The Metal-oxide-semiconductor field-effect transistor (MOSFET) is a type of FET that consists of three layers: a metal top electrode (a conductor, called the gate), an oxide layer (working as an insulator separating the gate from the semiconductor layer), and a semiconductor layer (called the body). Its operation is based upon the modulation of the semiconductor conductivity by the electric field introduced in the body by the gate, the so-called field effect. This transistor was invented by Dawon Khang and Martin Atalla in 1960, at Bell Labs.
There are four contacts altogether: in addition to the gate and body contacts already described, there are two contacts atop the body at opposite sides of the gate called source and drain. Because the transistor is symmetrical, they can swap their functions.
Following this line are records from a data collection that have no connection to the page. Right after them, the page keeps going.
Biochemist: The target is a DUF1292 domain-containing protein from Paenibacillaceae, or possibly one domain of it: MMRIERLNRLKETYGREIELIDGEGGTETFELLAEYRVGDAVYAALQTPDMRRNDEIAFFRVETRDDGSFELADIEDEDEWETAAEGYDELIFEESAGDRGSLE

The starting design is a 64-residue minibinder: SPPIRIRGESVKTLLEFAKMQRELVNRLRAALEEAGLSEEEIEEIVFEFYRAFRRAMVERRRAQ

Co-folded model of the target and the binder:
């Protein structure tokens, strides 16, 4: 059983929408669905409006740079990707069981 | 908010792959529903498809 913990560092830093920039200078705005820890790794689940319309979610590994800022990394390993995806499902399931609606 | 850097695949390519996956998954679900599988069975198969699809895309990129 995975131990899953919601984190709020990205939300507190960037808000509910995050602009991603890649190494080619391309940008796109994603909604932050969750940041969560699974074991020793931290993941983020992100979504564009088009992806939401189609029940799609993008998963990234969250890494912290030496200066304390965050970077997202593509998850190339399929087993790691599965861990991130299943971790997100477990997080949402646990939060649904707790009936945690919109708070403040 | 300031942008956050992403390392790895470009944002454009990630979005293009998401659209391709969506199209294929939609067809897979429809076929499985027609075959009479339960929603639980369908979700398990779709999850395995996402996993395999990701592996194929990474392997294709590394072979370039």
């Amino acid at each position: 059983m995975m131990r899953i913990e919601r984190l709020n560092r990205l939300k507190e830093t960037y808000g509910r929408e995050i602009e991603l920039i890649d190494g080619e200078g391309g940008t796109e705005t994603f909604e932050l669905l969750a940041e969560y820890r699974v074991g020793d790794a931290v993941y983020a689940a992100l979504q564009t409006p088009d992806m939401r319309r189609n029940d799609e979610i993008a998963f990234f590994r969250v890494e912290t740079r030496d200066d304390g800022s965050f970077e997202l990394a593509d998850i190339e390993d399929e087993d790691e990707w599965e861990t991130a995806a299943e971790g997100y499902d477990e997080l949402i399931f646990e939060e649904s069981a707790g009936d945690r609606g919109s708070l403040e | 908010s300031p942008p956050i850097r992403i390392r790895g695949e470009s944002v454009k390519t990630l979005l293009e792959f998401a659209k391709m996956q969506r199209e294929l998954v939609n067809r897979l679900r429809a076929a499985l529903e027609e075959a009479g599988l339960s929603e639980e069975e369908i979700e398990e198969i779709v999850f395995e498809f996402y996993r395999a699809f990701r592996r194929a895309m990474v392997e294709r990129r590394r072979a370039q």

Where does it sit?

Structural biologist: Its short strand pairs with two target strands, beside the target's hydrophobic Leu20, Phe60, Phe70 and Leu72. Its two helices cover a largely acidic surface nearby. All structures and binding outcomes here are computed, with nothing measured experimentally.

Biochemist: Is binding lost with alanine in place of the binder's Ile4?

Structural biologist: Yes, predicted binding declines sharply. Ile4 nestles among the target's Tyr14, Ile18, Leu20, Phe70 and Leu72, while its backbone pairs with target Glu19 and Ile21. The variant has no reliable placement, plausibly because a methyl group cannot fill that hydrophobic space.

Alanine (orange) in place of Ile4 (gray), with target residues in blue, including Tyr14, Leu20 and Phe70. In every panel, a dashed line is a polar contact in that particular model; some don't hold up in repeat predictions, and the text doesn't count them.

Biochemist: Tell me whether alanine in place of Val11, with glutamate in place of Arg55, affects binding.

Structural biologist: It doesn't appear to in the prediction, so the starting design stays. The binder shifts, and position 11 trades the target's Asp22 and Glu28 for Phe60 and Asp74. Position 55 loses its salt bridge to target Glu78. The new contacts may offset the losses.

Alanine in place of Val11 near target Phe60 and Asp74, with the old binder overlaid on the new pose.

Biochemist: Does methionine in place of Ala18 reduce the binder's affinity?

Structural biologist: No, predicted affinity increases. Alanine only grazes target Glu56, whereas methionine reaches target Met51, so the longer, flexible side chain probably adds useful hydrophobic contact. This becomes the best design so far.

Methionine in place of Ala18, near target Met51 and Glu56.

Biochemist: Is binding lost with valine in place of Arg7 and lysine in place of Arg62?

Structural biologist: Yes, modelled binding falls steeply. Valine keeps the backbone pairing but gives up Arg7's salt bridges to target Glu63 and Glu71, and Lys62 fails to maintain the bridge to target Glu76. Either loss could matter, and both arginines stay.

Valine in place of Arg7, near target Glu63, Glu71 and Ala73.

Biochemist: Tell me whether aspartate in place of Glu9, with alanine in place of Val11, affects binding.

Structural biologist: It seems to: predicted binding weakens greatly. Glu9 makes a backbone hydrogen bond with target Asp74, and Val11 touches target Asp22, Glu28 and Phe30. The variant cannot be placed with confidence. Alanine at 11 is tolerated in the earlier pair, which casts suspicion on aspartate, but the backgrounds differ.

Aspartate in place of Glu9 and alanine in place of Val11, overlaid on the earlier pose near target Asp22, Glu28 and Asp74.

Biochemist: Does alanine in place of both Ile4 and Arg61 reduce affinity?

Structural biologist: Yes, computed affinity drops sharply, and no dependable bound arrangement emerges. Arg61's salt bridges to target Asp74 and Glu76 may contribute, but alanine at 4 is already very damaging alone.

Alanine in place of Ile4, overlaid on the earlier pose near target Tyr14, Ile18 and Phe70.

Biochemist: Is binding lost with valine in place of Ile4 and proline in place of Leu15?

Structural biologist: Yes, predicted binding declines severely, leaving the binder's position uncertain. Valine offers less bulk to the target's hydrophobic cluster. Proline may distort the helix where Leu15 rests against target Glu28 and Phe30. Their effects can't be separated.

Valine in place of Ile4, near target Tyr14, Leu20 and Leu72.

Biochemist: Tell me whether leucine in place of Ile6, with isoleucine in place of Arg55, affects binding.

They do not permit current flow to the body in normal operation, as they form reverse biased diodes with the body. They do allow current between source and drain upon formation (by the gate) of a surface channel at the top surface of the body, next to the insulator. The channel conductivity depends upon the voltage difference between the gate and body (Vgb). The amount of current drawn in the channel depends upon the voltage drop across it, the drain to source voltage (Vds). The channel strength also is affected by so-called "back gate bias", that is, by the body to source voltage (Vbs).
The modern MOSFET structure is shown in the figure (with a bow to artistic license). It is rather complex, as it is made to control a number of undesirable or parasitic effects that detract from its ideal behavior. Among these are unwanted capacitances between the gate and source and gate and drain, reduced by introduction of spacers at the sides of the gate. Another problem is high source-to-body and drain-to-body capacitance, which is reduced by raising the source and drain above the body, so the sidewall contact areas are reduced. These parasitic capacitances have to be charged and discharged between on and off conditions, and slow down device operation. Also undesired is penetration of the source and drain fields underneath the gate, which interferes with the channel formation. That effect is reduced by use of shallow junction extensions and screening halo implants, both designed to keep the source and drain fields close to their electrodes, and away from the gate.
For power applications a different geometry is used, notably asymmetric in drain and source geometry. Special attention is given to the drain, which is adapted to large drain voltages. The figure shows an example called the UMOSFET because of the U-shaped gate. This cross-section is is only one from a huge array of identical parallel fingers (the diagram is repeated to right and left with identical structures) all tied together in one device to handle large currents. As indicated by different colors in the figure, the source and drain are both n-type, and the body is p-type, or vice versa. The drain is specially doped to have a wide drift region, allowing reduction of the large drain voltage before it reaches the channel, and also allowing the current from the channel to spread out before reaching the drain contact, lowering the device resistance. The channel is present only when the gate voltage is large enough to turn the device "on", forming an inversion layer.